Client libraries return local, non-static values with the configuration to give users the option of either passing values down their stack as arguments or explicitly placing configuration values in a globally-accessible location.

Because Component Manager will only start a component if it has valid configuration values, client libraries appear to the caller to be infallible and crash the component instance if they are unable to retrieve or parse configuration values.

Configuration value files

Component resolvers that return a component manifest that includes a config schema must also return a configuration value file.

A configuration value files is a persisted FIDL message of the type fuchsia.component.decl/ConfigValuesData.

Where compiled component manifests are conventionally stored in a package as meta/*.cm, configuration value files are conventionally stored in a package as meta/*.cvf.

Resolved VMO

Once component manager has resolved a component's configuration values from the combination of values from the component resolver and any runtime overrides, it encodes the configuration into a VMO which is provided to the runner in fuchsia.component.runner/ComponentStartInfo.encoded_config.

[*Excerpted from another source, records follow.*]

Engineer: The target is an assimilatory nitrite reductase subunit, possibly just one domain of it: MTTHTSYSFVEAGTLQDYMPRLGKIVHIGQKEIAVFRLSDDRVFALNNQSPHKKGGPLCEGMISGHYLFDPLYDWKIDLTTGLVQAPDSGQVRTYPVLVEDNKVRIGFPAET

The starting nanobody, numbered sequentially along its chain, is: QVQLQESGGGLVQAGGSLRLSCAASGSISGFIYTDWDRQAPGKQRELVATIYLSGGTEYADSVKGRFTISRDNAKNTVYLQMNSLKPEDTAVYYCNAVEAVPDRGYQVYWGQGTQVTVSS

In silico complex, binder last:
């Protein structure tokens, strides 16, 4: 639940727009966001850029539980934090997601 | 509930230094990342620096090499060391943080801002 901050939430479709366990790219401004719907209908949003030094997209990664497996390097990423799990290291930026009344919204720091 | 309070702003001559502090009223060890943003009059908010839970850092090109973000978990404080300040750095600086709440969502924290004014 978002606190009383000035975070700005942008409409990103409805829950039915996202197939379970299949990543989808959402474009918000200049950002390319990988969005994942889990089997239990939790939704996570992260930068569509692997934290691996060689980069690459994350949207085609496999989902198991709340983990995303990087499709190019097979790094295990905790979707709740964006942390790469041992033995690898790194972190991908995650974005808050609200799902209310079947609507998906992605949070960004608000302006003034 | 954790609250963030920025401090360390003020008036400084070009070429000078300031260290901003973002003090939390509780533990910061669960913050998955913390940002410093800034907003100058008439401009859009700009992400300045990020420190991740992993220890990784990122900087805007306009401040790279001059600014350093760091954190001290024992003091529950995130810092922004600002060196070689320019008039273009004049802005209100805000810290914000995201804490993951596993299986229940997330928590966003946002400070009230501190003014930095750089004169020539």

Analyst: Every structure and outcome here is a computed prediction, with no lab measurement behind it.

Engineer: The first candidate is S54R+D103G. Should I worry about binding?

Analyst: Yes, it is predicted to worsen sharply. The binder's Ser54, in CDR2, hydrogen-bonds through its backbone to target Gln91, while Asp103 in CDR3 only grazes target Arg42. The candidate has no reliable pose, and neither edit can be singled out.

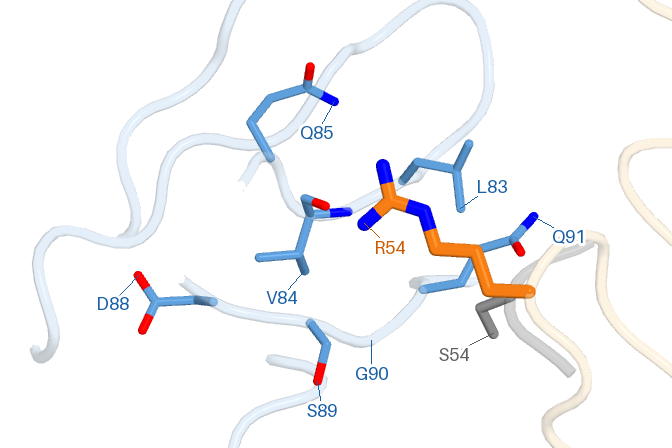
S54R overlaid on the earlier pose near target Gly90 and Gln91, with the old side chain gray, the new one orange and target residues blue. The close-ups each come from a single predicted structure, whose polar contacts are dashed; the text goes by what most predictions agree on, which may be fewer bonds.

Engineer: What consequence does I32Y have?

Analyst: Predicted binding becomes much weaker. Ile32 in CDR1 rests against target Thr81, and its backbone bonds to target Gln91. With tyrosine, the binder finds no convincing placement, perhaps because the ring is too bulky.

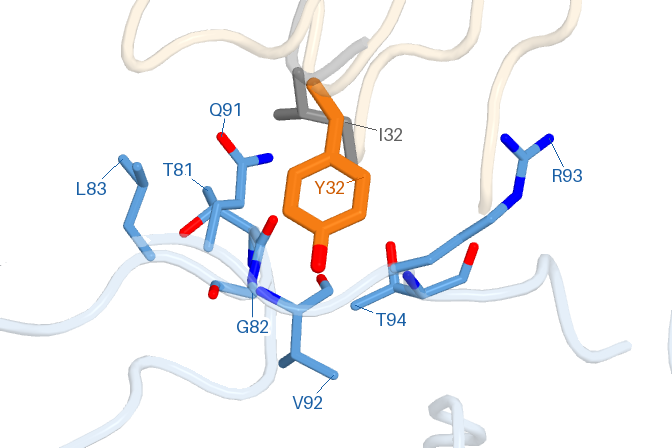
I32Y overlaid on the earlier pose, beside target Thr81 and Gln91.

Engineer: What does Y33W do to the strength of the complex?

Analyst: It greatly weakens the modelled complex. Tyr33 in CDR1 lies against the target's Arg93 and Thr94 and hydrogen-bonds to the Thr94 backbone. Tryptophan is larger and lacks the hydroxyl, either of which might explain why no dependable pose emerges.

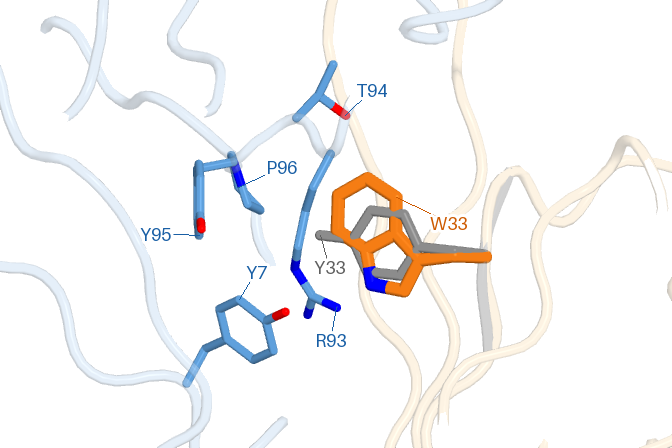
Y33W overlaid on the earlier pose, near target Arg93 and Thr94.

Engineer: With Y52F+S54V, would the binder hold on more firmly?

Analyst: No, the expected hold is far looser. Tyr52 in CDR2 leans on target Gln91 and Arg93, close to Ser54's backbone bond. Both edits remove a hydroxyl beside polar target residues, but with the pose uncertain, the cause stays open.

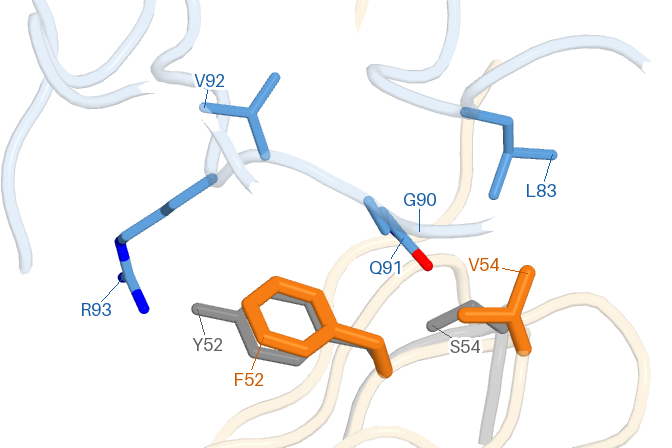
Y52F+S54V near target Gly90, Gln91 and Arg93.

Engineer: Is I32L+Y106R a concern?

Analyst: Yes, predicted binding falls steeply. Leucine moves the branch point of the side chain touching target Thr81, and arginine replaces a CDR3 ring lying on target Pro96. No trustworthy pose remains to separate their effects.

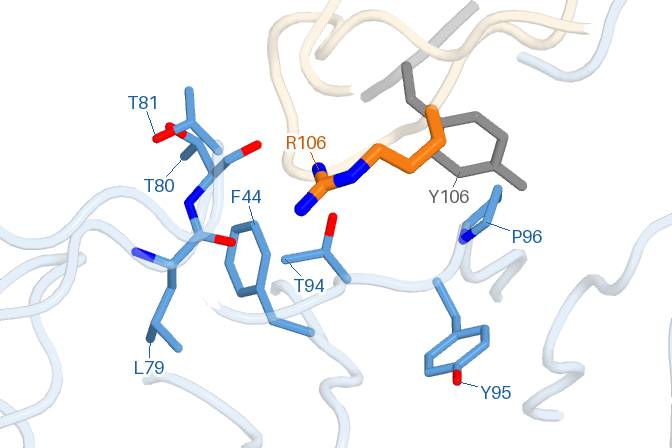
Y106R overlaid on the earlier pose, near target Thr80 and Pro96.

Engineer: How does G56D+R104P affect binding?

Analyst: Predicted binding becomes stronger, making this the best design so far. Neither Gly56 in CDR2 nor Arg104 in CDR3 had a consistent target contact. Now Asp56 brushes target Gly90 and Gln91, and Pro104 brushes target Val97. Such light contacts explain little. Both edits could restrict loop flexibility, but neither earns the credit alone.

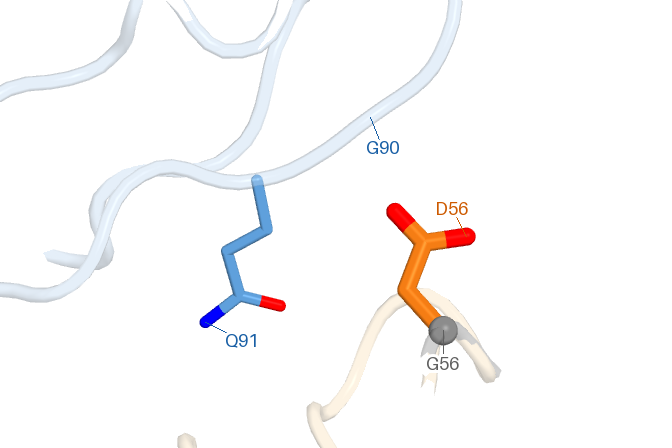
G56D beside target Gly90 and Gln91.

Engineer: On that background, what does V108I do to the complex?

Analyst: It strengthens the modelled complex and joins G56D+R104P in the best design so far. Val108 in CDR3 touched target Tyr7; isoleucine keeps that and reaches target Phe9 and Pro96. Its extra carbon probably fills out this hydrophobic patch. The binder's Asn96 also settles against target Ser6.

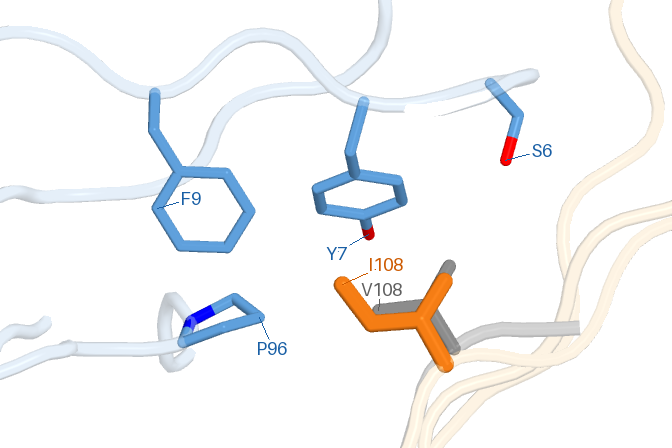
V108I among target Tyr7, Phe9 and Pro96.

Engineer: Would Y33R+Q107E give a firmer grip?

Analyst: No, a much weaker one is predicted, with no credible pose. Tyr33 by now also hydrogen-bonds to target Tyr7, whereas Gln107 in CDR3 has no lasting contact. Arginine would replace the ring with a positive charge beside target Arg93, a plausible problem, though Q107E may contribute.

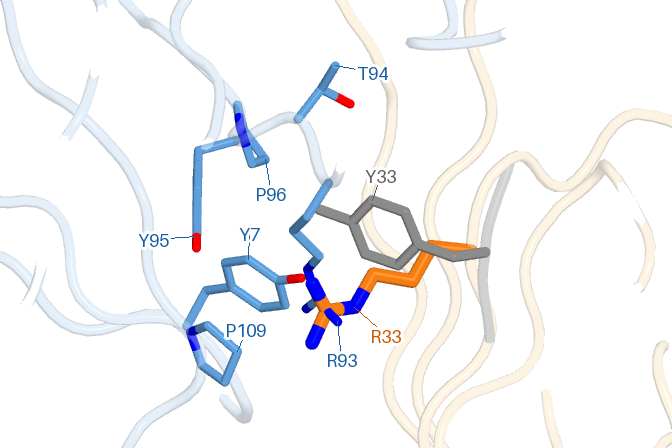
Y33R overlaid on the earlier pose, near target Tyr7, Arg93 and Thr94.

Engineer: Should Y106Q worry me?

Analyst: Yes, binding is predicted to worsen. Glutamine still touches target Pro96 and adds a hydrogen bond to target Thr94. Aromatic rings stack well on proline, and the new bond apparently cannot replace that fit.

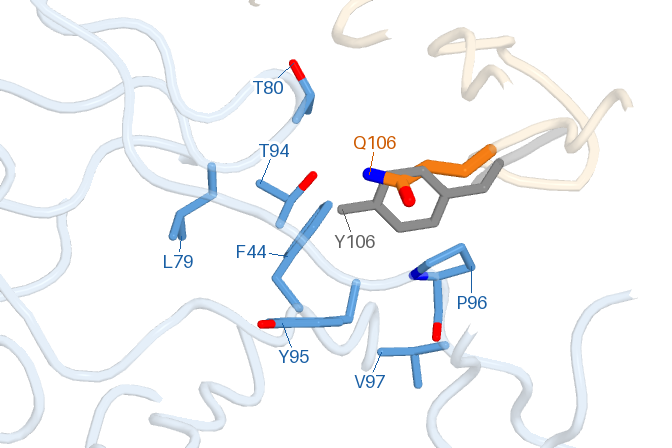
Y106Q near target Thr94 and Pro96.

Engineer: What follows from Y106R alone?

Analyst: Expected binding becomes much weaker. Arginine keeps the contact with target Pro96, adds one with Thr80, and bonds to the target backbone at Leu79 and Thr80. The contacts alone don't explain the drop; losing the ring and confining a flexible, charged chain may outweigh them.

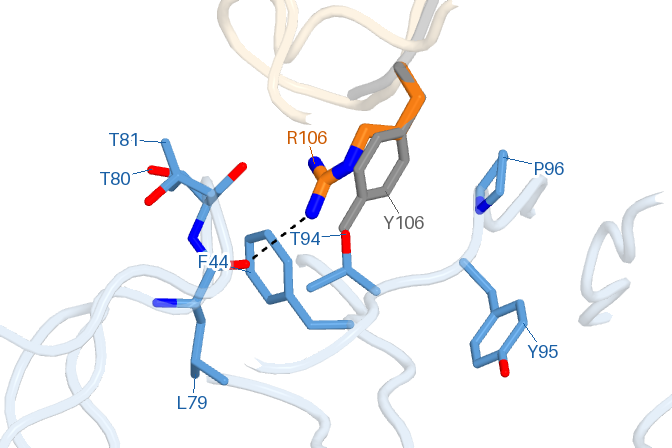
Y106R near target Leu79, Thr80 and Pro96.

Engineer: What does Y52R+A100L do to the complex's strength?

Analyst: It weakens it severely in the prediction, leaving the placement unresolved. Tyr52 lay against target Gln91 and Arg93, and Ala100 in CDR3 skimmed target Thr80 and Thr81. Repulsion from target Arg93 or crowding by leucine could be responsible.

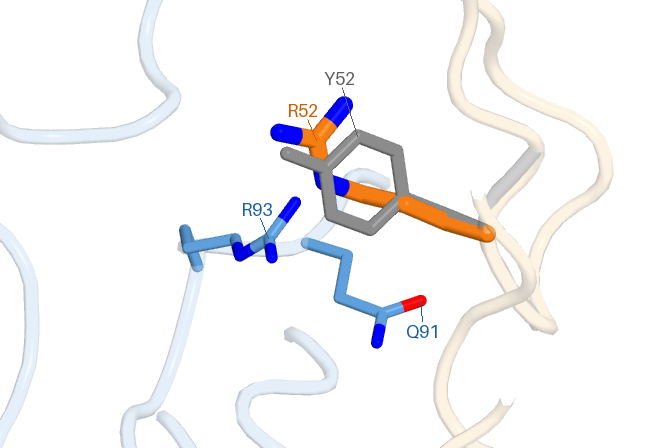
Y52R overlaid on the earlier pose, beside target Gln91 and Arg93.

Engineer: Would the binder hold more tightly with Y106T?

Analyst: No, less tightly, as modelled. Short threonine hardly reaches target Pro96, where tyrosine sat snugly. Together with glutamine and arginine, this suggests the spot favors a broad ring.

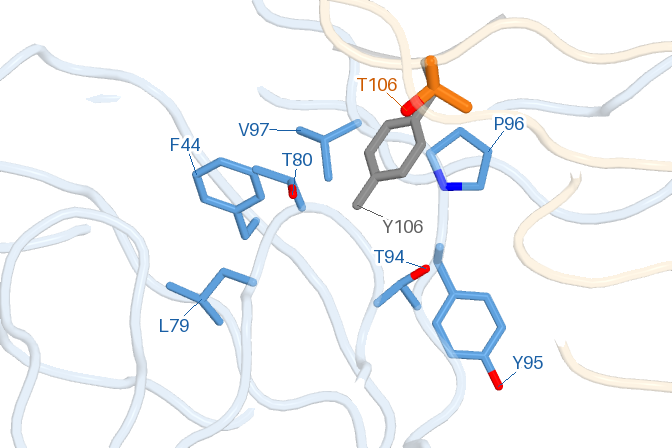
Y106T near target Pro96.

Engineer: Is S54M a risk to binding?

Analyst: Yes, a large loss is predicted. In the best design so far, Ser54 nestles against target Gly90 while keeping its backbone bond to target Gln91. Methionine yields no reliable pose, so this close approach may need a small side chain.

The first 2 bytes of the VMO should be interpreted as an unsigned 16-bit little-endian integer which denotes the number of bytes following it that contain the configuration checksum. After the checksum, all the remaining bytes are a persistent FIDL message of a top-level struct, matching the layout used by the generated client library. The struct's fields match the configuration fields of the component's compiled manifest in the same order.

Checksum validation

As a guard rail against accidental misconfiguration from errors in packaging configured components, cmc computes a hash of a component's config schema when compiling its CML and includes that as a checksum in the compiled manifest (*.cm). This checksum is also included in the configuration value file, the generated client library and the resolved VMO.

At build-time and component-creation-time, the compiled manifest's checksum is validated to match the checksum in the configuration value file. Component Manager then places the checksum in the resolved VMO when starting the component. The generated client libraries check that the value in the resolved VMO matches at runtime before parsing the actual configuration values.